Task to complete
Only the number is needed: how many lines of the records include "residues"?

--------------------------------

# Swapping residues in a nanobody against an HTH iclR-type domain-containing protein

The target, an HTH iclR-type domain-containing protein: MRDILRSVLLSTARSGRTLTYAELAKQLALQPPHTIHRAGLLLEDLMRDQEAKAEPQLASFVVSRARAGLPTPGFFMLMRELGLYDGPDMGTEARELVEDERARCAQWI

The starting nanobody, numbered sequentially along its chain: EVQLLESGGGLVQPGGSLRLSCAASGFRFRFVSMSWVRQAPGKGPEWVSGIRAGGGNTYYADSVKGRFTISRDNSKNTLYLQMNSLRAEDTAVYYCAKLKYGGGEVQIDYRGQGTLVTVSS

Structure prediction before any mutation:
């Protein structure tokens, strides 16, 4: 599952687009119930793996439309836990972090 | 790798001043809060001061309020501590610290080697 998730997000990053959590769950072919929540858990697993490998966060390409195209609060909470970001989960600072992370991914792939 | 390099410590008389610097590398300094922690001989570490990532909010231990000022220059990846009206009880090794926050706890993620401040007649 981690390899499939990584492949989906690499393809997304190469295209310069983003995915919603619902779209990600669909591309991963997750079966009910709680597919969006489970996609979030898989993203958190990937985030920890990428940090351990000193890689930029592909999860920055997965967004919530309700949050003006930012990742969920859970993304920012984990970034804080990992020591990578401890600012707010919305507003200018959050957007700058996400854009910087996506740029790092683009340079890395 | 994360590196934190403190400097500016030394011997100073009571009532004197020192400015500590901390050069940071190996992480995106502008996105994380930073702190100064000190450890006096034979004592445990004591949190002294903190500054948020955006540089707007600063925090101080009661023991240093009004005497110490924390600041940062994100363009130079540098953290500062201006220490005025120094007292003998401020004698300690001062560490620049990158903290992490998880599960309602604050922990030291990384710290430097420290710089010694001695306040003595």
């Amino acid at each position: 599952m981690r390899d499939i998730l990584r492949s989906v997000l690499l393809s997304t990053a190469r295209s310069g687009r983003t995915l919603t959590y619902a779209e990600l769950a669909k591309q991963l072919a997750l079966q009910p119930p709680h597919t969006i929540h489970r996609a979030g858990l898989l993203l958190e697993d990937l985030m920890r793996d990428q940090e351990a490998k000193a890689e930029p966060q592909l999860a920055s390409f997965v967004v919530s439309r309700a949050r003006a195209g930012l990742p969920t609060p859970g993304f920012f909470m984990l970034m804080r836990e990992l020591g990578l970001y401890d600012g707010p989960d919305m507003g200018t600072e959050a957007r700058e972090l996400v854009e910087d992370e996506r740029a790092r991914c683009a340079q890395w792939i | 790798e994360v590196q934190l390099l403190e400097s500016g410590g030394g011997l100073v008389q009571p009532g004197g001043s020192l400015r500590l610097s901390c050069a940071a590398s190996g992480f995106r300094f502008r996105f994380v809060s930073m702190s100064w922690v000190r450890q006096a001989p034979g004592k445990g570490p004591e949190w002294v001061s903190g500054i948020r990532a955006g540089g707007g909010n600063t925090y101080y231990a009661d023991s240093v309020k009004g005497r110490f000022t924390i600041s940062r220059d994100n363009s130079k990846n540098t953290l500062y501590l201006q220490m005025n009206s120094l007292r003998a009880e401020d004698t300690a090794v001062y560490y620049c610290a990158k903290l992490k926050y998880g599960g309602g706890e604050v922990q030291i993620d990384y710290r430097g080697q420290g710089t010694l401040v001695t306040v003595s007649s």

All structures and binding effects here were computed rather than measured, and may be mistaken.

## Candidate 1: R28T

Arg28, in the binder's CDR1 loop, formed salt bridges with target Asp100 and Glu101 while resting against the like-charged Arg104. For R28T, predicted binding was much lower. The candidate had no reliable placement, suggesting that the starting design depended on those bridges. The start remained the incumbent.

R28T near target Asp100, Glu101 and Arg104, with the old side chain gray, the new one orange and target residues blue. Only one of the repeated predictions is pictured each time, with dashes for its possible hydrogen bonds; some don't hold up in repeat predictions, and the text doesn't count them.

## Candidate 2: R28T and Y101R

--------------------------------

Answer space
2